Lovely, Still's Martin Landau on Acting Style and the Similarities Between Alfred Hitchcock and Woody Allen

martin-landau-lovely-still.jpgAn interview with Martin Landau really shouldn't be called that -- more than just a simple Q&A, it's as though you're sitting in on an Actor's Studio session taught by the 82-year-old actor. Though my talk with Landau this week was pegged to the release of Lovely, Still, a new indie film where he finds late-in-life romance with Ellen Burstyn, it took no time before he began discussing the very nature of acting itself using some of his most famous roles as examples -- including his Oscar-winning turn as Bela Lugosi in Ed Wood and his characters in Alfred Hitchcock's North By Northwest and Woody Allen's Crimes and Misdemeanors. In fact, when it comes to actors, it turns out that Hitchcock and Allen have more in common than you might expect.
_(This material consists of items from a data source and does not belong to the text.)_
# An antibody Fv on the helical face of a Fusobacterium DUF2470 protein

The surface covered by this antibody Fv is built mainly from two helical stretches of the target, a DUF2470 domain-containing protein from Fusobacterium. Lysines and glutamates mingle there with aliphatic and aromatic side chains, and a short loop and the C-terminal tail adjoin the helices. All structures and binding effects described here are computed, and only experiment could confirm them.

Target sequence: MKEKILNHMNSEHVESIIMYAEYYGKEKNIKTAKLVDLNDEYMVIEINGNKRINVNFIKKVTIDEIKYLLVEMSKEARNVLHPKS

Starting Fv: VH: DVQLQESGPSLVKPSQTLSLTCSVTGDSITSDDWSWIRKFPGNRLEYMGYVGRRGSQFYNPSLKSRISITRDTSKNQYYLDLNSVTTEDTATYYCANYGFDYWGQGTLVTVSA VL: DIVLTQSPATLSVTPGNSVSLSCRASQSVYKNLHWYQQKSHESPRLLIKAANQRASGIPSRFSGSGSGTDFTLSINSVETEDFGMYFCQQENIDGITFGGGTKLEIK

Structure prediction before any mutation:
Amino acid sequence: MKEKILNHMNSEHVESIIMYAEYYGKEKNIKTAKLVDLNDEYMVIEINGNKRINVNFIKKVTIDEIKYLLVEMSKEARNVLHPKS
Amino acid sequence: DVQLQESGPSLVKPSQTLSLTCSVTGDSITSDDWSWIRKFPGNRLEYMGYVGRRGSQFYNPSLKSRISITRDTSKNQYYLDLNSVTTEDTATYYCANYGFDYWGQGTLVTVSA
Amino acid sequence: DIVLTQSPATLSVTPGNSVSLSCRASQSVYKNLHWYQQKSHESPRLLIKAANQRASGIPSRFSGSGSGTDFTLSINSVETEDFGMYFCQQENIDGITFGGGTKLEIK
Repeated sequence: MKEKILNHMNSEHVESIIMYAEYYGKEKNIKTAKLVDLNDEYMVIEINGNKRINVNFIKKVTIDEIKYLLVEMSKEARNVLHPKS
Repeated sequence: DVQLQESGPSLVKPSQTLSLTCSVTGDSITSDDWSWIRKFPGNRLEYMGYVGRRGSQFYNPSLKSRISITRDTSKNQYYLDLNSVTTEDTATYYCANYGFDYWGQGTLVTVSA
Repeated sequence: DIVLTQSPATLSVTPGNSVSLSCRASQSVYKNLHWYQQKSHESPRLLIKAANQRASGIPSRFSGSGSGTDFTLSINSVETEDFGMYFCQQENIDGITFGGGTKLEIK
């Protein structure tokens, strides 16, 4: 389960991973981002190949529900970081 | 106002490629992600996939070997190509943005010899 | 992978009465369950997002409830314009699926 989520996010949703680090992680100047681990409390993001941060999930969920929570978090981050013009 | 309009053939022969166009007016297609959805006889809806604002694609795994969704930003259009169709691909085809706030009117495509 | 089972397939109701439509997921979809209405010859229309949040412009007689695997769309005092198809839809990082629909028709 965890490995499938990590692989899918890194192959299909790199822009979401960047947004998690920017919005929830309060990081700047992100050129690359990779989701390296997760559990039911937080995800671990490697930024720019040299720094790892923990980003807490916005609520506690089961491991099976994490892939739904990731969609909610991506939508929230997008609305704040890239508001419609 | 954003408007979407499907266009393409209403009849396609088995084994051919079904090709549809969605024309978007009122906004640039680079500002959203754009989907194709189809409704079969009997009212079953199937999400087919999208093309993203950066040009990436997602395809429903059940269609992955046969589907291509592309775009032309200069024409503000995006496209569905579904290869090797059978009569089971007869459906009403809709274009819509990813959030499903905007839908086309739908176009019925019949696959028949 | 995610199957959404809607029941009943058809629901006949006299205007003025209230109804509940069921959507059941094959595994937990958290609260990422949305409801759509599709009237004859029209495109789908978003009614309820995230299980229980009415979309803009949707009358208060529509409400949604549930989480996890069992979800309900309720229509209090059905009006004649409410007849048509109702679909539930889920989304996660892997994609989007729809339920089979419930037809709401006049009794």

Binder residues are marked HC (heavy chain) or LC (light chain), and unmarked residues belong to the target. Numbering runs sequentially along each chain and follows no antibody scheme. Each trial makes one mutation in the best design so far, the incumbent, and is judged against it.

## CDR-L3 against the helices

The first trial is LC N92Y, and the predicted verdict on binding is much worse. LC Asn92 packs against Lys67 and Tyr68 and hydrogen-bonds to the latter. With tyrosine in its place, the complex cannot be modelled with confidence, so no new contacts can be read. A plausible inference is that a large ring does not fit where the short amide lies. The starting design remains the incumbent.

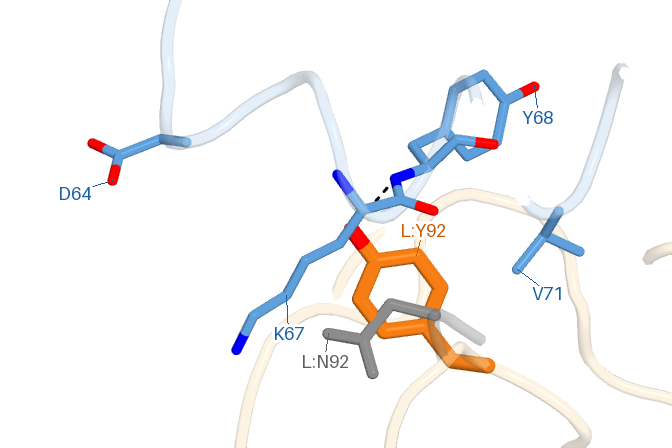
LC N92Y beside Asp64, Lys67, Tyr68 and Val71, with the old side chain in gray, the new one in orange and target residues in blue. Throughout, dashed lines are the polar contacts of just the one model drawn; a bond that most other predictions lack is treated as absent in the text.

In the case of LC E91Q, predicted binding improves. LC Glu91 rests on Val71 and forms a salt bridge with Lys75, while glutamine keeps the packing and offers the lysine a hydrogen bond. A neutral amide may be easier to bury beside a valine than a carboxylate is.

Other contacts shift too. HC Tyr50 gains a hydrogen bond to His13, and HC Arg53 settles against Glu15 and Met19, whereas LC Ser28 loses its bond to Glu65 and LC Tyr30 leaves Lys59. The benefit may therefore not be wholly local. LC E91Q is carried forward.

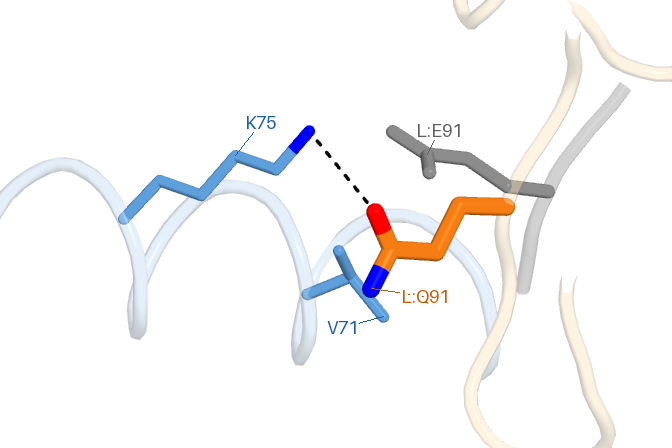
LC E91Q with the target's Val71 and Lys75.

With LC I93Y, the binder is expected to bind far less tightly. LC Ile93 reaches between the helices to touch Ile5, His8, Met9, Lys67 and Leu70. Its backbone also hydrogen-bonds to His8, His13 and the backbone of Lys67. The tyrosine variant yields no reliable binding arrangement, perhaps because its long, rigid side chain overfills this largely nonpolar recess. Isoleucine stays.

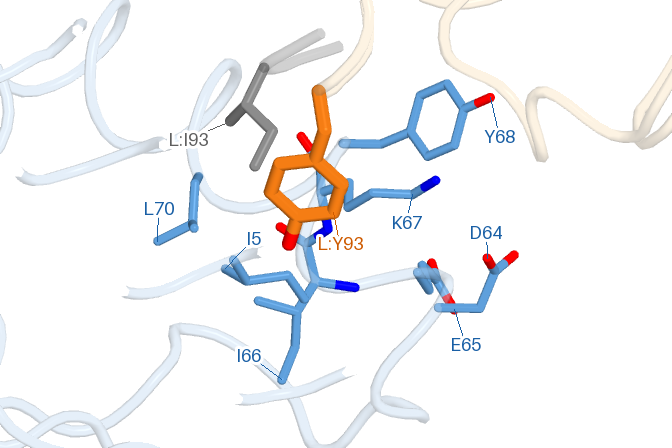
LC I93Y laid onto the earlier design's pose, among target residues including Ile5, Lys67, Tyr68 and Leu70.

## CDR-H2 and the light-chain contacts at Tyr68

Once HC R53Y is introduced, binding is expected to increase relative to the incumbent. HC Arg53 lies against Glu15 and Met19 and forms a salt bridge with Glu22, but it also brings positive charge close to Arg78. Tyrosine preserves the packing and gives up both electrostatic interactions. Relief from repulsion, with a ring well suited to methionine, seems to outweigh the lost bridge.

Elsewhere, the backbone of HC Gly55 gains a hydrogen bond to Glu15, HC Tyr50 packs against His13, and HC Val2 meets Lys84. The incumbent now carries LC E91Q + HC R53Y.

Your role in Lovely, Still is such a tricky one in some ways, because he seems like such a placid character initially, and then there's a shift an hour in that really forces you to reevaluate him.

That's what attracted me to it. The interesting thing about both my character and Ellen's is that if you see it a second time, you see a different film. It's not unlike The Sixth Sense, in that you'll see things and hear things that you missed. The trick, really, is not to give any of that away, and Ellen and I were basically acting on two levels at once.
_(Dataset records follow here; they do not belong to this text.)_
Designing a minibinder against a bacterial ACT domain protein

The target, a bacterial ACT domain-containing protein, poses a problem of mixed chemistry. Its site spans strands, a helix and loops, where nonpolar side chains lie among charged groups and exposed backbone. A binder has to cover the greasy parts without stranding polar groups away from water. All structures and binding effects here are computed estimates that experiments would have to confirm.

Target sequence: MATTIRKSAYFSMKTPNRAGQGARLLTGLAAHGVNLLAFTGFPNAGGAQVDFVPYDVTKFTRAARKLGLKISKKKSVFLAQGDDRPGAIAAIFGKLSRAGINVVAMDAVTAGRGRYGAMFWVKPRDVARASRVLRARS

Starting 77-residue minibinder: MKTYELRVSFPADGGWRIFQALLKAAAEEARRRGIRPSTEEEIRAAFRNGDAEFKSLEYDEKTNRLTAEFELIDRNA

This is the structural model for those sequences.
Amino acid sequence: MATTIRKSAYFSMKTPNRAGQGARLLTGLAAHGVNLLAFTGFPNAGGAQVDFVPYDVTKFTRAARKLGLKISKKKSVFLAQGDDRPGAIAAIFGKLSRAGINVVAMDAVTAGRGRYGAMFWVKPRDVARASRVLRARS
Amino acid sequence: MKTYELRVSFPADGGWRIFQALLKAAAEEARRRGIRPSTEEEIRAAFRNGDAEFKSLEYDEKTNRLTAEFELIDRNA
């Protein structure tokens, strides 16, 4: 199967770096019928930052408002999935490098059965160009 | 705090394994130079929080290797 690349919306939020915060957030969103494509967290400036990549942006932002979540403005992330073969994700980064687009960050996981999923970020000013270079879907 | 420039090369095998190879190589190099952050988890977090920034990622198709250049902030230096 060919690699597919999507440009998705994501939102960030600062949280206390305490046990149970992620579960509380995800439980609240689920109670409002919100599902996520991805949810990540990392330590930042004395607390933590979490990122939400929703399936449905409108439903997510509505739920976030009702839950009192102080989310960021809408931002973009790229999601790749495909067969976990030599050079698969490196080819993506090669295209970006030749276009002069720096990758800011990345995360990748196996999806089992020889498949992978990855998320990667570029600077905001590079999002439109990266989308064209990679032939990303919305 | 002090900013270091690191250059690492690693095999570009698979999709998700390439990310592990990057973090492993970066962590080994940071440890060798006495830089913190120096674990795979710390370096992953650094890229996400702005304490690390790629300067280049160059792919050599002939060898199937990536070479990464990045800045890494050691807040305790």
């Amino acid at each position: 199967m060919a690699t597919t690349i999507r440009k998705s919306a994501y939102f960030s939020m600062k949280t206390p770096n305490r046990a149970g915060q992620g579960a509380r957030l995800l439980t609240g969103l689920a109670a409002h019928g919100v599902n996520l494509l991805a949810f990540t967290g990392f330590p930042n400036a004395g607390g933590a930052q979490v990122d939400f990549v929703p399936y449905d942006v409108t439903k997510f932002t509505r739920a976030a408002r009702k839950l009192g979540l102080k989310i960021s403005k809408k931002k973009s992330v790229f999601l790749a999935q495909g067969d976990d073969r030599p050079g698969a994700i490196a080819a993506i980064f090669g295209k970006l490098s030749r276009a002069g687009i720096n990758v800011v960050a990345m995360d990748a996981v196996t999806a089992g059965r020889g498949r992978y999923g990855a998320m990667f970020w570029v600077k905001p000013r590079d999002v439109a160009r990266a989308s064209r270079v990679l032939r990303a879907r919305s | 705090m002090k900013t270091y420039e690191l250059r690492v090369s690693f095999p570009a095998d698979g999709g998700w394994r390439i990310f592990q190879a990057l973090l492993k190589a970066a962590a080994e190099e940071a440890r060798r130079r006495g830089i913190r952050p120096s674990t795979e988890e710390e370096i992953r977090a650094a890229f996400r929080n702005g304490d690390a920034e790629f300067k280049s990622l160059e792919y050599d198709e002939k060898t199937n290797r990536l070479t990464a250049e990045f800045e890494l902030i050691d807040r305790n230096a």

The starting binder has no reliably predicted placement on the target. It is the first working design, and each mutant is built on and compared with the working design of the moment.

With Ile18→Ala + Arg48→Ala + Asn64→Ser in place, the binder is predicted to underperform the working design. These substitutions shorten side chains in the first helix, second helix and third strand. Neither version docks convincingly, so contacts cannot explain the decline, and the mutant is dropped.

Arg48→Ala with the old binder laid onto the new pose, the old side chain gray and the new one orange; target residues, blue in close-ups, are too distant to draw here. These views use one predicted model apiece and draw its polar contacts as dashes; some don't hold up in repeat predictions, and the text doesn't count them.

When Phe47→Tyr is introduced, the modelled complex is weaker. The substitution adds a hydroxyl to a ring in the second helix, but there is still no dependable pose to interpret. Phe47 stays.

How do you do that without it seeming artificial?

In film, there are always things that could conceivably create artificiality, in any performance. Dialogue is what a character's willing to share and reveal to another character, and the 90% they aren't willing to share is what I do for a living. You know, people don't walk into a cocktail party and say, "Hello everybody. I'm terribly embarrassed, and I don't know anyone in the room." They do everything they can to conquer the embarrassment that is going on.
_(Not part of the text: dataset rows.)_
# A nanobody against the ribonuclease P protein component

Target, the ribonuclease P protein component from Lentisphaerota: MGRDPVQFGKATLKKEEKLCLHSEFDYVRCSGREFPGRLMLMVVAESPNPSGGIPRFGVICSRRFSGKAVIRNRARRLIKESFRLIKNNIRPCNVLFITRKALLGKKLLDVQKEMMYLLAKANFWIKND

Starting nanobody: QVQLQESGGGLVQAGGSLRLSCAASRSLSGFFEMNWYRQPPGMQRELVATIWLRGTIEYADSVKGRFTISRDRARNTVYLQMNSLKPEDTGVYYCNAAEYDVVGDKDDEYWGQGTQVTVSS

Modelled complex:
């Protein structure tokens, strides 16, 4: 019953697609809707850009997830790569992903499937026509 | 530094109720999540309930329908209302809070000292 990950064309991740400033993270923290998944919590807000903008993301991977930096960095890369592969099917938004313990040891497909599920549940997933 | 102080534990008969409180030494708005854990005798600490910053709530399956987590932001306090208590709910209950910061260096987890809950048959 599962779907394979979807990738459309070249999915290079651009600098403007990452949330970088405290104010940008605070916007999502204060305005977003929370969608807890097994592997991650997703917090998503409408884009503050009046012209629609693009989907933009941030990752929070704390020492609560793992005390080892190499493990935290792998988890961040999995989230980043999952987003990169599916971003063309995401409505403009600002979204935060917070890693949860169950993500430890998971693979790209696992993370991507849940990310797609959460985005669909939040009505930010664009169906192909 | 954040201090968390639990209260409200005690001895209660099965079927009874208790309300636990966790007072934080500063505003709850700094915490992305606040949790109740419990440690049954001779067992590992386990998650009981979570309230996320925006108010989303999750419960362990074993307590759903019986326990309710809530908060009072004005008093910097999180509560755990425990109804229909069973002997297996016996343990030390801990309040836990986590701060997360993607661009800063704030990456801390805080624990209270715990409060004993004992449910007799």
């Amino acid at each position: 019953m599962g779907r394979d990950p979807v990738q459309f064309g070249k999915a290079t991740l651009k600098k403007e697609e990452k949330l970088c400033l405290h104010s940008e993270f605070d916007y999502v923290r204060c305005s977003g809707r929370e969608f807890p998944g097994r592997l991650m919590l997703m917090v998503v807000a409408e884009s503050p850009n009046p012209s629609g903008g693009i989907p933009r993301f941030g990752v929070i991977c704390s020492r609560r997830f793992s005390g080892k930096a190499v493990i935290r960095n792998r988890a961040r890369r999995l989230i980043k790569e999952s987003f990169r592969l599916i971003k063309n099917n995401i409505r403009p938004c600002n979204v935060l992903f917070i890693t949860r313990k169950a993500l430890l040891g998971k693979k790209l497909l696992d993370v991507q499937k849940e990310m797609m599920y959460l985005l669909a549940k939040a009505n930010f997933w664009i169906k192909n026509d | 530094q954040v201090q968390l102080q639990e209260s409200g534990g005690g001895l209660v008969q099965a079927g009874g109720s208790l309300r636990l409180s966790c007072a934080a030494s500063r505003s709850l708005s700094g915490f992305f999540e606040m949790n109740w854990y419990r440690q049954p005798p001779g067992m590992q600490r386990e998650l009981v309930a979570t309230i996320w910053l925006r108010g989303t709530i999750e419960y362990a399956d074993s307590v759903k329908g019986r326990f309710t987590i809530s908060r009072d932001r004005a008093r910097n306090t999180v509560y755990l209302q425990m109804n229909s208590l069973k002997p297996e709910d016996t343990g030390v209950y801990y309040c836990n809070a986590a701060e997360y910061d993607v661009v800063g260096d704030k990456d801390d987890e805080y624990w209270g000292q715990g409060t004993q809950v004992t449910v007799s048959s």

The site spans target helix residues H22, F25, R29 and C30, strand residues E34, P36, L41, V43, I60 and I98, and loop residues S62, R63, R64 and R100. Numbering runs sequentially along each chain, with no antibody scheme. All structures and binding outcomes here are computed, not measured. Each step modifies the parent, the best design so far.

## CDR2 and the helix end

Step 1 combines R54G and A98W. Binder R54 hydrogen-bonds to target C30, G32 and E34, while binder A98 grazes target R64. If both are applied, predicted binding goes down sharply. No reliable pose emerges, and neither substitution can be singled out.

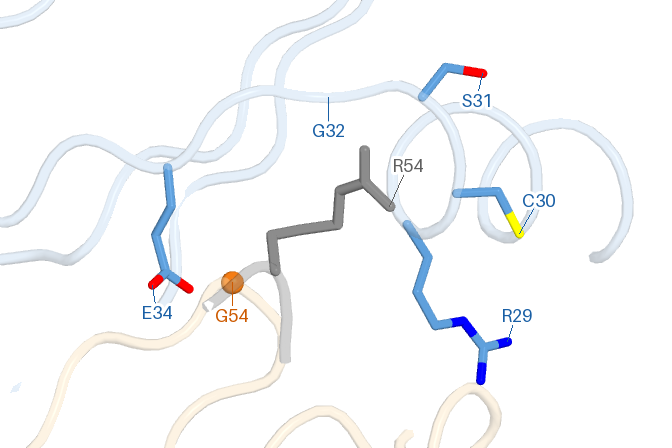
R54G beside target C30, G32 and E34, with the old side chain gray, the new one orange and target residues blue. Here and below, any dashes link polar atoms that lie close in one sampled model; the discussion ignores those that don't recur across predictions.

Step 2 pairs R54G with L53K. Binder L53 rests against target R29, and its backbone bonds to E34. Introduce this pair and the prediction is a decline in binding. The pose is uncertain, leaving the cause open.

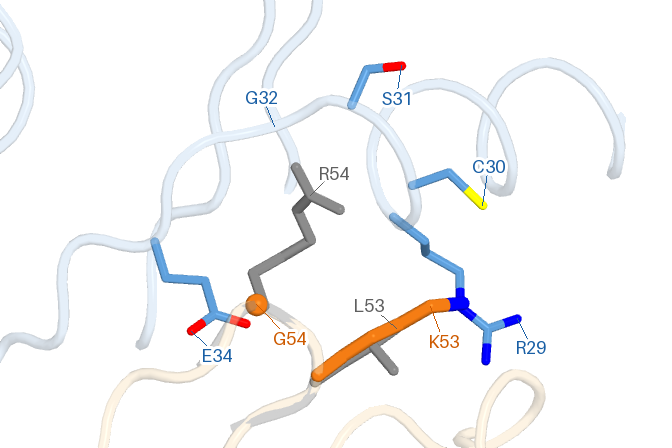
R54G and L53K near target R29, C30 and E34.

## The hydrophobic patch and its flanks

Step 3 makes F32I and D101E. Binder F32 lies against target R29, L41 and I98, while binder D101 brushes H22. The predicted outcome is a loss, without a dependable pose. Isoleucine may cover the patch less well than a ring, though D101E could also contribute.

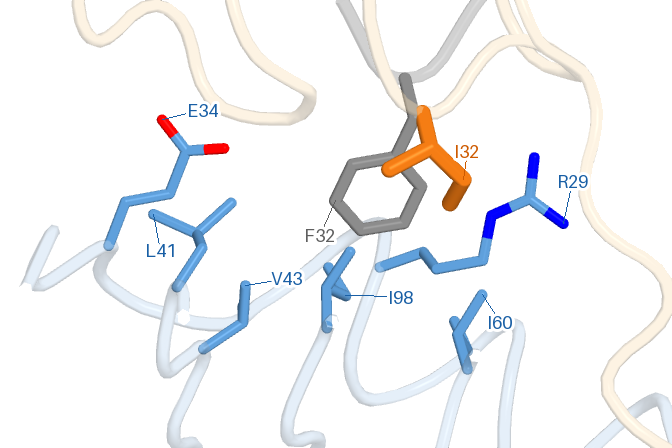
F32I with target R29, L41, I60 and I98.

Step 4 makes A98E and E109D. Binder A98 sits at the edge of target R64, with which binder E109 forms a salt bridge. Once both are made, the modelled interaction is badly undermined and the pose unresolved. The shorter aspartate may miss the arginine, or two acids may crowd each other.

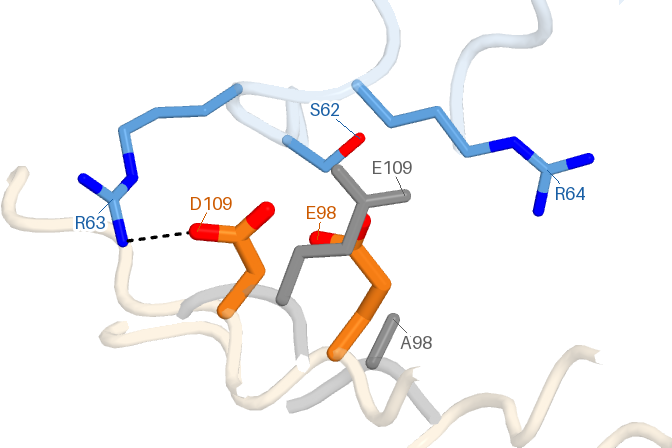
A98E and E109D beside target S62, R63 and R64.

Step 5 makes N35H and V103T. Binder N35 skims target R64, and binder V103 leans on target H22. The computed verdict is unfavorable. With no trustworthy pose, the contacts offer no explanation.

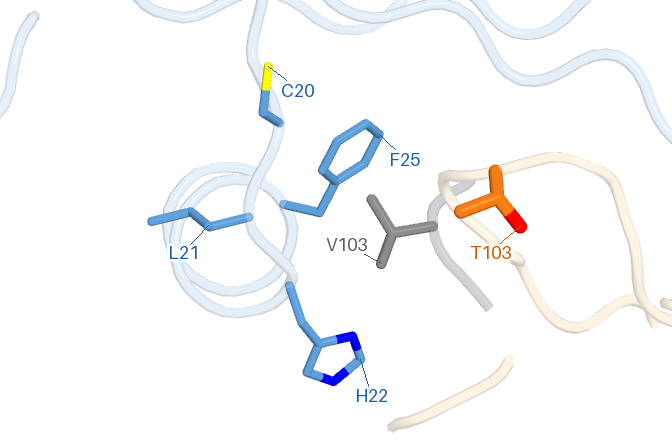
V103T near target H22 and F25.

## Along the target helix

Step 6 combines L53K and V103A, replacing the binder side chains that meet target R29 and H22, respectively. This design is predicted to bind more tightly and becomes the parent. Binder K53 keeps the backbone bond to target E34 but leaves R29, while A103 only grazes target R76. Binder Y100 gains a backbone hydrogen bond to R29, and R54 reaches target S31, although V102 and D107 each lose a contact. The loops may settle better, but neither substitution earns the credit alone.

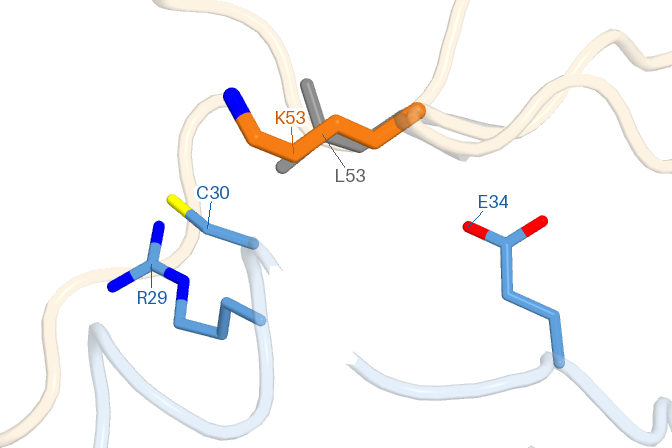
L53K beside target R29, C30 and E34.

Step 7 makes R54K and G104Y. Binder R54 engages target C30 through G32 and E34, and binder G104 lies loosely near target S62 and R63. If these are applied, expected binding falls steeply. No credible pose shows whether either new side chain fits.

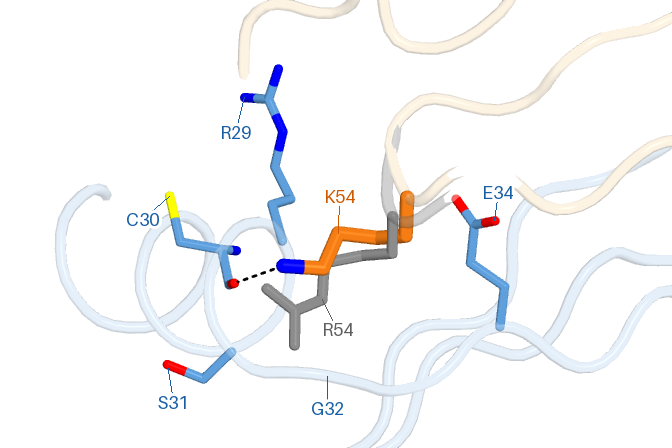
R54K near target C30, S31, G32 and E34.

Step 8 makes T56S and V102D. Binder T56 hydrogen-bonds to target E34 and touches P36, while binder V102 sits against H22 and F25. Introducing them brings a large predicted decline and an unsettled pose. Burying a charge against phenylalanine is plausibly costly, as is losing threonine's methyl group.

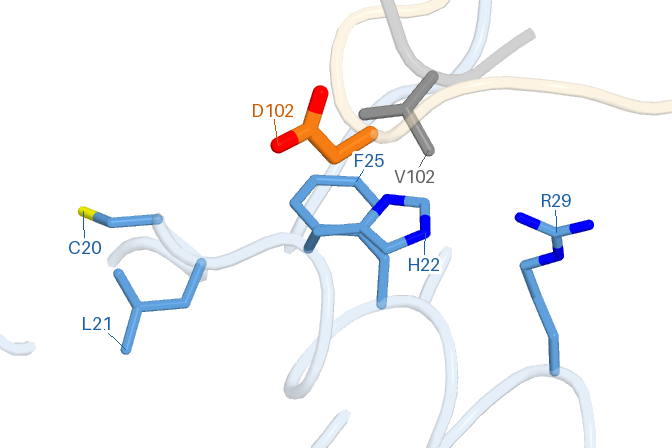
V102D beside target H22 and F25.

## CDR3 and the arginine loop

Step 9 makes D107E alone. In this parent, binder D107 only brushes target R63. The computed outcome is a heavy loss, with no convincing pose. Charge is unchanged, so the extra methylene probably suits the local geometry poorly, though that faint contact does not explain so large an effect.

People do not necessarily reveal what is going on -- only bad actors do. Bad actors try to cry, and good actors try not to. Bad actors try to laugh, and good actors try not to. Only bad actors play drunk -- good actors play drunks playing sober! They don't want everyone in the room to know they're drunk, and if you've ever seen a drunk pick up a glass to his mouth at a bar, it's the most studied, controlled thing you'd ever see, as opposed to the sloppy kinds of drunks you see played everywhere. There's a real amount of bad acting around that is considered good acting, and I see at the Actor's Studio every week stuff that far excels what I see on Broadway or television or film.

You've had a career that spanned many changes in acting style. Do you think there's a sort of acting that's preferred by Hollywood now that's untruthful?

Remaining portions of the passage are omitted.